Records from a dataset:

+++

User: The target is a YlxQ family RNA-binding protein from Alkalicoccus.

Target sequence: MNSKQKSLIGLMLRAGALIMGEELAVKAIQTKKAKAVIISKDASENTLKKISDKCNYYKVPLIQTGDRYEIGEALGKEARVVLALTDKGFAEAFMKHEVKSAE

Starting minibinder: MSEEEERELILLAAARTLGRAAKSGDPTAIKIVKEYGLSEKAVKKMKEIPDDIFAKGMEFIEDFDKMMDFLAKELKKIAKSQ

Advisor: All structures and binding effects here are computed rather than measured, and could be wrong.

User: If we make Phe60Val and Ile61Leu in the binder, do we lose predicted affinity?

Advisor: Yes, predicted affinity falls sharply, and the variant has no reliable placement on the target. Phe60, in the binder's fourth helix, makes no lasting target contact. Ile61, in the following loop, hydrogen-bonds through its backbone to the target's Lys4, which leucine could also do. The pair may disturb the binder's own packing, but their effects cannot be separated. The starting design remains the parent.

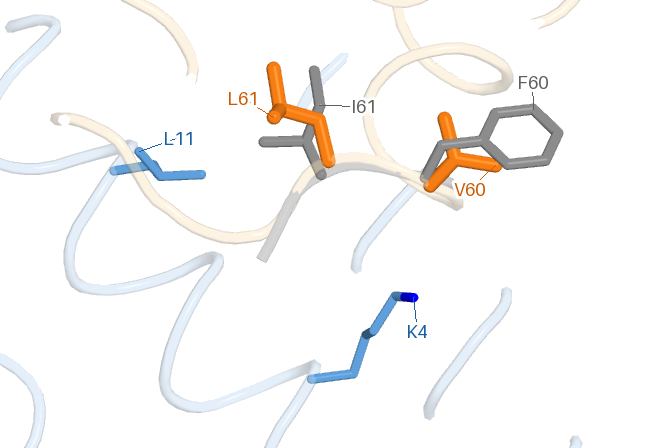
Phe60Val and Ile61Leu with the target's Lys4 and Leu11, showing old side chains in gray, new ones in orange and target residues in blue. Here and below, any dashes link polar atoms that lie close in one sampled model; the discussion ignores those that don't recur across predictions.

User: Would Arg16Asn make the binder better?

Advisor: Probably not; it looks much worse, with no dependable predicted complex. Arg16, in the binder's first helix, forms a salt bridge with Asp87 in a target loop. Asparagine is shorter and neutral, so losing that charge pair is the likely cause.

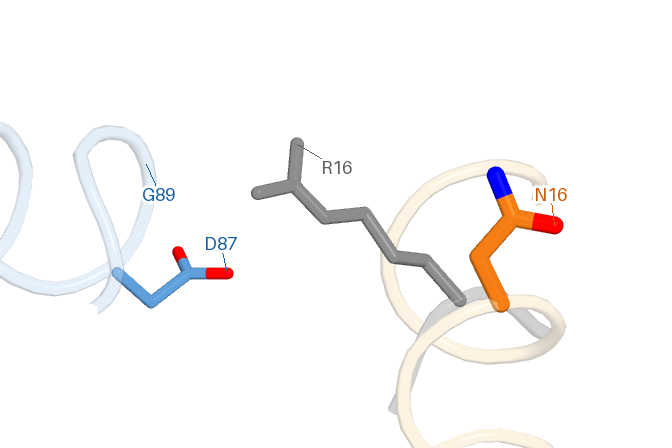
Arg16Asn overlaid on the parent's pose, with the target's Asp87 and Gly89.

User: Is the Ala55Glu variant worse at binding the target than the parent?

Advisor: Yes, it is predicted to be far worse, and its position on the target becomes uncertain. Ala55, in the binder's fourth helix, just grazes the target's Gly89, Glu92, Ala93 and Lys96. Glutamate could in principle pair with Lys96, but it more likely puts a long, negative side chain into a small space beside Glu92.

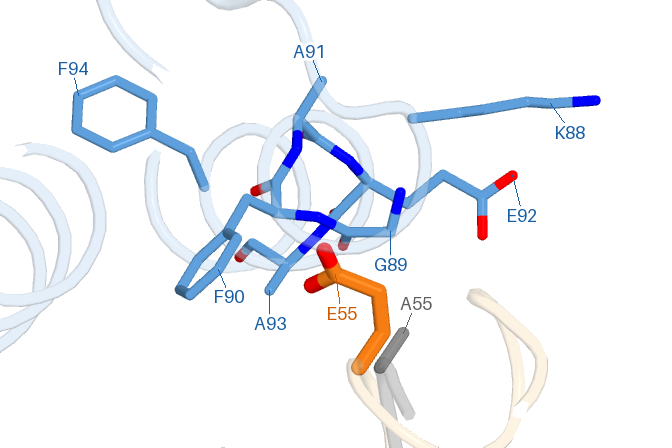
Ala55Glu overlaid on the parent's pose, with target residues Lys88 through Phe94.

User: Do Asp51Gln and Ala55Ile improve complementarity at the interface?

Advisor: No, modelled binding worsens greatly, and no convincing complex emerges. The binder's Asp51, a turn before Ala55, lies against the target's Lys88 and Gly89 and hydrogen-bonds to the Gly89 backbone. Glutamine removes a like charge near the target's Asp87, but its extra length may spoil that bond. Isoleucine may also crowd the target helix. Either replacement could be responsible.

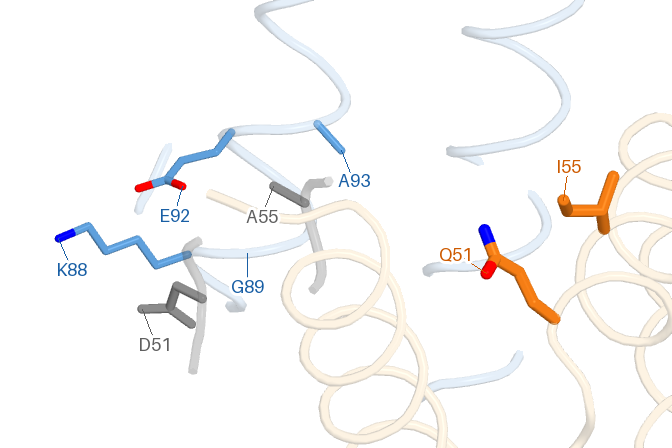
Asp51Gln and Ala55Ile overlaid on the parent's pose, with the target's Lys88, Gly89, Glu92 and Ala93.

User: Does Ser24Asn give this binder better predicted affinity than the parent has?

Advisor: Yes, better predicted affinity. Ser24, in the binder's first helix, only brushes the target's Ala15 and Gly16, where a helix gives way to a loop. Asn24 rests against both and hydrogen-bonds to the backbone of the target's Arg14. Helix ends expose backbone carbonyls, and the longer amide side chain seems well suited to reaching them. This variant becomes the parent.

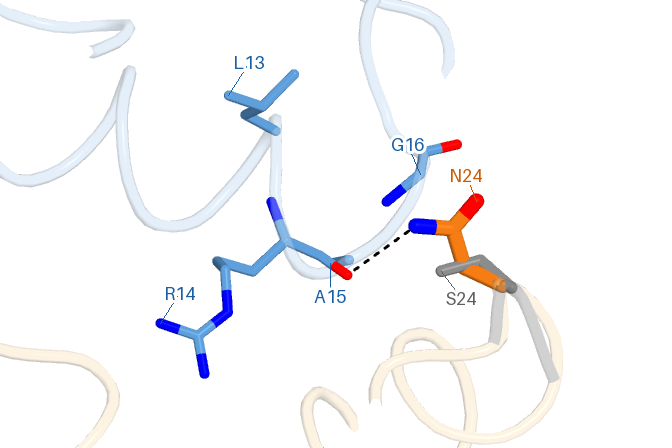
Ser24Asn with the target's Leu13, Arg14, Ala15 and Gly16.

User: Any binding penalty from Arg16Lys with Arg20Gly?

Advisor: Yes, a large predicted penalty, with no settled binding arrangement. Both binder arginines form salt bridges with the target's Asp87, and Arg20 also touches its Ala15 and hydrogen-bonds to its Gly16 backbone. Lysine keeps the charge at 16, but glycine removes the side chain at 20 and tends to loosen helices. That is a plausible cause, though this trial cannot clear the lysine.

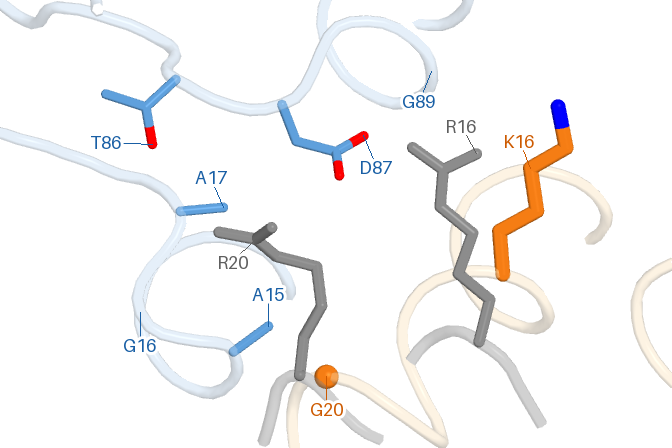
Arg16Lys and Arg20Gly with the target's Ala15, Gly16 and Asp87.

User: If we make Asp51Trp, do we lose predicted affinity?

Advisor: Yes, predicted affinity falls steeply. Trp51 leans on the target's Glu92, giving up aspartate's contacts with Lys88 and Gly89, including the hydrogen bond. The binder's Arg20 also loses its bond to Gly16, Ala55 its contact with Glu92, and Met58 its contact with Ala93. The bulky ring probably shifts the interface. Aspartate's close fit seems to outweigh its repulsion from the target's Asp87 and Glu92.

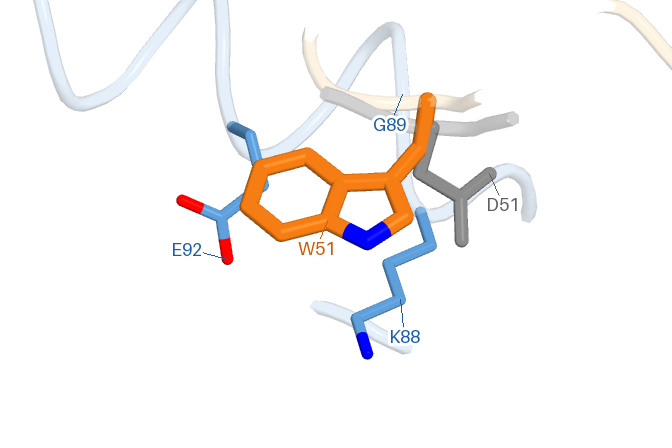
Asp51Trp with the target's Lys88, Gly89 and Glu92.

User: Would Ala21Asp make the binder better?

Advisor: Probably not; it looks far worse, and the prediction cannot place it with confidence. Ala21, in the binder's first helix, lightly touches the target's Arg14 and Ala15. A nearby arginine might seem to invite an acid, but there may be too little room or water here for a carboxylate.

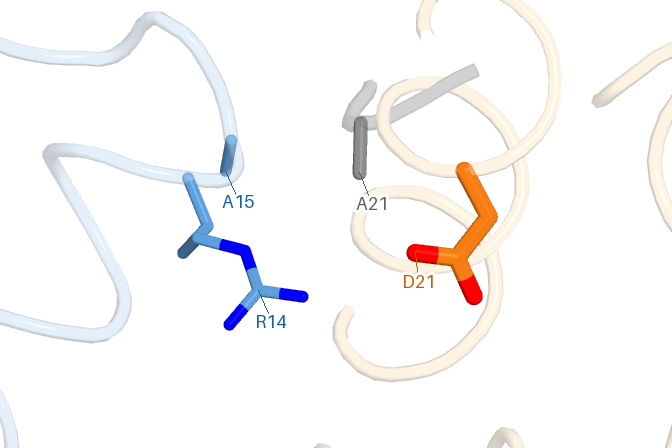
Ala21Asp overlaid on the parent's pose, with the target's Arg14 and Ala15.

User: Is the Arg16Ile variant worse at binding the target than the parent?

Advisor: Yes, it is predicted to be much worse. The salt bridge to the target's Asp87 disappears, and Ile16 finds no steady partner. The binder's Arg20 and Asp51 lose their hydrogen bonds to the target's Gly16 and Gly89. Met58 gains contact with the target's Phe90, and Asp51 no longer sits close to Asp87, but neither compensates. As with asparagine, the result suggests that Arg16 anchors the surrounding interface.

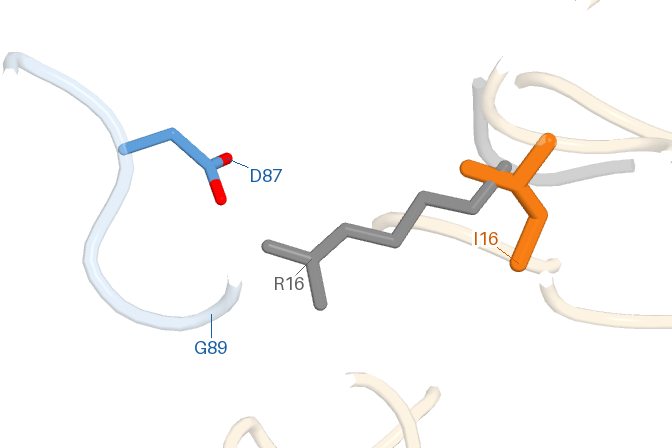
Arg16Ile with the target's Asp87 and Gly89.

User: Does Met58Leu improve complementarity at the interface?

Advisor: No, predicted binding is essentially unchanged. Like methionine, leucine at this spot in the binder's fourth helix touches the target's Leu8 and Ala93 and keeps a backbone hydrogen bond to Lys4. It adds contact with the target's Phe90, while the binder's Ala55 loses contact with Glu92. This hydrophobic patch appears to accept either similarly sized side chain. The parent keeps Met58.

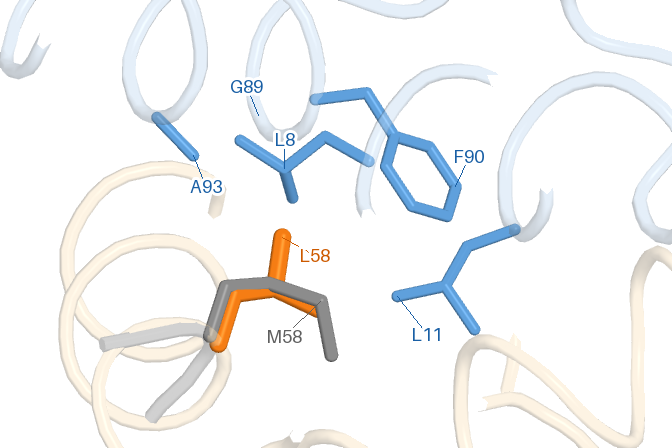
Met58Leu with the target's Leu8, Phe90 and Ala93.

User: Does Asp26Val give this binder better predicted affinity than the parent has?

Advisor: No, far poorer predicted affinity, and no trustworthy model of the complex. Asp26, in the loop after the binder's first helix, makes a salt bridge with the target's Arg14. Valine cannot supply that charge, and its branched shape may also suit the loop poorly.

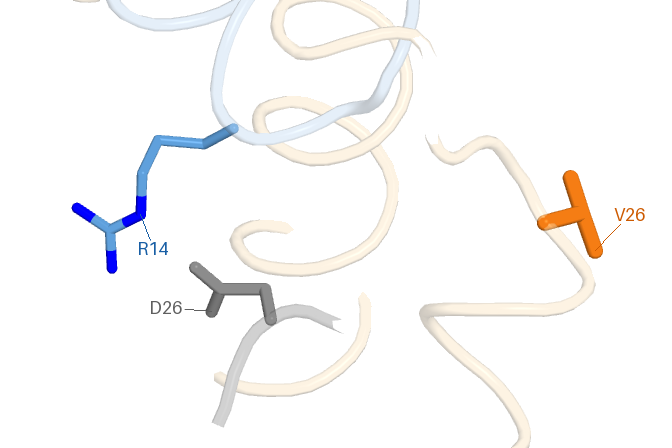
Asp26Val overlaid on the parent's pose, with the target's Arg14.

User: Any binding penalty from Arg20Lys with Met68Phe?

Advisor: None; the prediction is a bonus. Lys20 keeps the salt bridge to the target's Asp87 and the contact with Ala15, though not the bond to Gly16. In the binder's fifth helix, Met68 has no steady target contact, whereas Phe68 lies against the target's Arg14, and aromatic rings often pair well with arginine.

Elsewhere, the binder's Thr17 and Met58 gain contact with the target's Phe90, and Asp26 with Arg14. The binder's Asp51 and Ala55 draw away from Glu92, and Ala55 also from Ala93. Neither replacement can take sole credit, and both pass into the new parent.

+++

__Exercise directions__: Select every line above that contains the word "interface", and copy it.

__Task answer__:
User: Do Asp51Gln and Ala55Ile improve complementarity at the interface?
Advisor: Yes, predicted affinity falls steeply. Trp51 leans on the target's Glu92, giving up aspartate's contacts with Lys88 and Gly89, including the hydrogen bond. The binder's Arg20 also loses its bond to Gly16, Ala55 its contact with Glu92, and Met58 its contact with Ala93. The bulky ring probably shifts the interface. Aspartate's close fit seems to outweigh its repulsion from the target's Asp87 and Glu92.
Advisor: Yes, it is predicted to be much worse. The salt bridge to the target's Asp87 disappears, and Ile16 finds no steady partner. The binder's Arg20 and Asp51 lose their hydrogen bonds to the target's Gly16 and Gly89. Met58 gains contact with the target's Phe90, and Asp51 no longer sits close to Asp87, but neither compensates. As with asparagine, the result suggests that Arg16 anchors the surrounding interface.
User: Does Met58Leu improve complementarity at the interface?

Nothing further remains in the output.